PROBLEM REQUIREMENTS
Give every line of the listing word for word, beginning at the first and including the line with "Computed backbone of" as the last.
___ RECORDED DATA ___
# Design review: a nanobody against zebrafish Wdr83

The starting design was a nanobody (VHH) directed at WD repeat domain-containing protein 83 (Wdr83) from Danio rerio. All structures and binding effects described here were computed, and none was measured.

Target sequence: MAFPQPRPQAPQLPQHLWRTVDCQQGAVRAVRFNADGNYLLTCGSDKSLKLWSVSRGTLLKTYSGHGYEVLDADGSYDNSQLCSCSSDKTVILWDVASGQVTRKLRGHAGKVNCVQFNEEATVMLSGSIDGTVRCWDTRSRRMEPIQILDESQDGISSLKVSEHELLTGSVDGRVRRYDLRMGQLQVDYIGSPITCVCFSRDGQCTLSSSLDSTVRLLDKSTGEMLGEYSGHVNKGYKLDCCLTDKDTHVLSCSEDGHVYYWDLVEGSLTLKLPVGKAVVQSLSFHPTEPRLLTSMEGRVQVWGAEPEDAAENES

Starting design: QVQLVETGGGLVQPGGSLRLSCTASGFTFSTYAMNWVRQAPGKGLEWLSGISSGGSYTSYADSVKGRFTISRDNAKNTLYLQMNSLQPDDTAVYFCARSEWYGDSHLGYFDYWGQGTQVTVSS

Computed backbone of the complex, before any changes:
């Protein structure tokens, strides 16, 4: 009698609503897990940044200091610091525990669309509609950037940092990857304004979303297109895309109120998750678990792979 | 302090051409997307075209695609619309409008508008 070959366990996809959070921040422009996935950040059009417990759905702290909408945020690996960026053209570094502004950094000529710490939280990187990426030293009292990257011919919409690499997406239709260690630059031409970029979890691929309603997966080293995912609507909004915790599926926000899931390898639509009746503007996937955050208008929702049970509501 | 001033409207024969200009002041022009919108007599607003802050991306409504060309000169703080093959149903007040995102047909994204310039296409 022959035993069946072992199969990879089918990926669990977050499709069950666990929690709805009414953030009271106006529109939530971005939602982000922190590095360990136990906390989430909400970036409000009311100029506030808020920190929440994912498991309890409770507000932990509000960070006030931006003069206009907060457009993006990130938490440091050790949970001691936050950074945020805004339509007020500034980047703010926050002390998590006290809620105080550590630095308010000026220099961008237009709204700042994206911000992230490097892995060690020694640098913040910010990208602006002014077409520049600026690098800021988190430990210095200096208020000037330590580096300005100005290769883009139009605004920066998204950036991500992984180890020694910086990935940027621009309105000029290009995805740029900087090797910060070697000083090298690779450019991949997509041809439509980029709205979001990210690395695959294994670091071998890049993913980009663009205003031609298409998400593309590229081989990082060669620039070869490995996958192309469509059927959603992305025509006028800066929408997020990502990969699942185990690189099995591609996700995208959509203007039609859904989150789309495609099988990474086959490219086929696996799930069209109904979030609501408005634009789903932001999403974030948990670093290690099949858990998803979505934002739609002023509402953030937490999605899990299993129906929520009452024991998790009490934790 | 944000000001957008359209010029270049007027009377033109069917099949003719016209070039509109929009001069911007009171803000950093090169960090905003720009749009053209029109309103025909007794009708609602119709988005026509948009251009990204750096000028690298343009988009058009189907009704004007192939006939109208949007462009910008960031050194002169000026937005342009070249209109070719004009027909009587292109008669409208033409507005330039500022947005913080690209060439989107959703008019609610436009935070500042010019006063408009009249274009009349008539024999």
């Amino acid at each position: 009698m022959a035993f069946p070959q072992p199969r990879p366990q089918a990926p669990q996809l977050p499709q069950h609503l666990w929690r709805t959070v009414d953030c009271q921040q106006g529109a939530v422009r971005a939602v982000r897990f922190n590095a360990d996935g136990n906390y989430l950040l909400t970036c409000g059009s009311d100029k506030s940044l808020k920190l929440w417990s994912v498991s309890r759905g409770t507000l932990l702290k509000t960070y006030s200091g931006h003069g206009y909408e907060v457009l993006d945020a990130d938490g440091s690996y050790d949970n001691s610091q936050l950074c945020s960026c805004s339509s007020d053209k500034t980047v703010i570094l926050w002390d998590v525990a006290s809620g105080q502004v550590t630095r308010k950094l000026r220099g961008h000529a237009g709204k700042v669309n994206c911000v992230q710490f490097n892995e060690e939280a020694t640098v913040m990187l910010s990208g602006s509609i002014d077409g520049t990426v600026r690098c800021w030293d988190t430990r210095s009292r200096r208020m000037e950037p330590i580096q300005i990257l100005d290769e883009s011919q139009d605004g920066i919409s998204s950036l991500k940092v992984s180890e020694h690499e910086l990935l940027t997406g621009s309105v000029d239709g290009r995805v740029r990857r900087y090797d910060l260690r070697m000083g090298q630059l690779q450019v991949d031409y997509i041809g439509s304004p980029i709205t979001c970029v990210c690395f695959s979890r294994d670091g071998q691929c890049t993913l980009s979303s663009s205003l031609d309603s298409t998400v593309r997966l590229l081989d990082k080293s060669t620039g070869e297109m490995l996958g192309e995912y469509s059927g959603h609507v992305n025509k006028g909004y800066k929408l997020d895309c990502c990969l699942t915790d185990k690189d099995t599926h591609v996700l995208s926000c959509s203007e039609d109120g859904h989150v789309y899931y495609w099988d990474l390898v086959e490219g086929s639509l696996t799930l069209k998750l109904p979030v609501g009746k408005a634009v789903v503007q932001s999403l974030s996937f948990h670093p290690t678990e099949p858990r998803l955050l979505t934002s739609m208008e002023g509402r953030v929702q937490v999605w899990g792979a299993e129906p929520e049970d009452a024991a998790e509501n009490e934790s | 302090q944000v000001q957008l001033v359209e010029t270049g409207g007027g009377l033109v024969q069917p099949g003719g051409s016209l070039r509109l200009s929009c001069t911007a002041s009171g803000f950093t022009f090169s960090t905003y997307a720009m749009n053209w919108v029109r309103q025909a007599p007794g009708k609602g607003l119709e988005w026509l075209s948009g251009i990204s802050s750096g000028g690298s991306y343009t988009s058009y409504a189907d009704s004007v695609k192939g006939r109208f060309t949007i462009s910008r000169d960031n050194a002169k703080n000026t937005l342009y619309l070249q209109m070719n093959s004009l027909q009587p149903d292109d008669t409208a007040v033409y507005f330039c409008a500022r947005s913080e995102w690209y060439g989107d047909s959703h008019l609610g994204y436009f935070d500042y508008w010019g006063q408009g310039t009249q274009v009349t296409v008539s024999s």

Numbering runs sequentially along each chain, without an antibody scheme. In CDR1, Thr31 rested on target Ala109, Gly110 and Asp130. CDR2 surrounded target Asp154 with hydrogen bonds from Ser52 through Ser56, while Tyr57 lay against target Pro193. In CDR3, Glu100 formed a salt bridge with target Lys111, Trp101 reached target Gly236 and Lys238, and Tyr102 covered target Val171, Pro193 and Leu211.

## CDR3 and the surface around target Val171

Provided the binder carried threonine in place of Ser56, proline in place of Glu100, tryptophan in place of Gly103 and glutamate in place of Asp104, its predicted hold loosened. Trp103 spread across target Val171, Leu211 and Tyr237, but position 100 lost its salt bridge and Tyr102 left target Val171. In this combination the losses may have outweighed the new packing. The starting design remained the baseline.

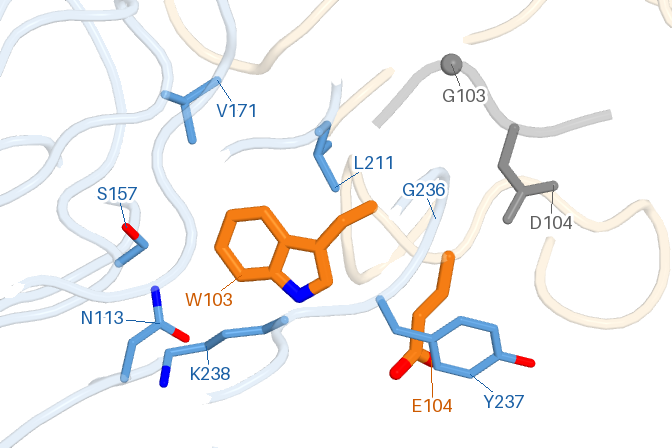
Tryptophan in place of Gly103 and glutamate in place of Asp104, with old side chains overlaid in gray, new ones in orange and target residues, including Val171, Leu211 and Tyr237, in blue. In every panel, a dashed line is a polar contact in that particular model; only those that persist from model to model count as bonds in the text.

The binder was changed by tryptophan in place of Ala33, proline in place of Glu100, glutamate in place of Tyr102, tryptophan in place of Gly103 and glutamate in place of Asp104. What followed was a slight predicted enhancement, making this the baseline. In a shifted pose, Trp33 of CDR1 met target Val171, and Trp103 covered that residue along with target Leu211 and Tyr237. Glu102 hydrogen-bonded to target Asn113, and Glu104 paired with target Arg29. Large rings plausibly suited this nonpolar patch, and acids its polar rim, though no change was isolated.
___
THE COMPLETED TASK
# Design review: a nanobody against zebrafish Wdr83

The starting design was a nanobody (VHH) directed at WD repeat domain-containing protein 83 (Wdr83) from Danio rerio. All structures and binding effects described here were computed, and none was measured.

Target sequence: MAFPQPRPQAPQLPQHLWRTVDCQQGAVRAVRFNADGNYLLTCGSDKSLKLWSVSRGTLLKTYSGHGYEVLDADGSYDNSQLCSCSSDKTVILWDVASGQVTRKLRGHAGKVNCVQFNEEATVMLSGSIDGTVRCWDTRSRRMEPIQILDESQDGISSLKVSEHELLTGSVDGRVRRYDLRMGQLQVDYIGSPITCVCFSRDGQCTLSSSLDSTVRLLDKSTGEMLGEYSGHVNKGYKLDCCLTDKDTHVLSCSEDGHVYYWDLVEGSLTLKLPVGKAVVQSLSFHPTEPRLLTSMEGRVQVWGAEPEDAAENES

Starting design: QVQLVETGGGLVQPGGSLRLSCTASGFTFSTYAMNWVRQAPGKGLEWLSGISSGGSYTSYADSVKGRFTISRDNAKNTLYLQMNSLQPDDTAVYFCARSEWYGDSHLGYFDYWGQGTQVTVSS

Computed backbone of the complex, before any changes:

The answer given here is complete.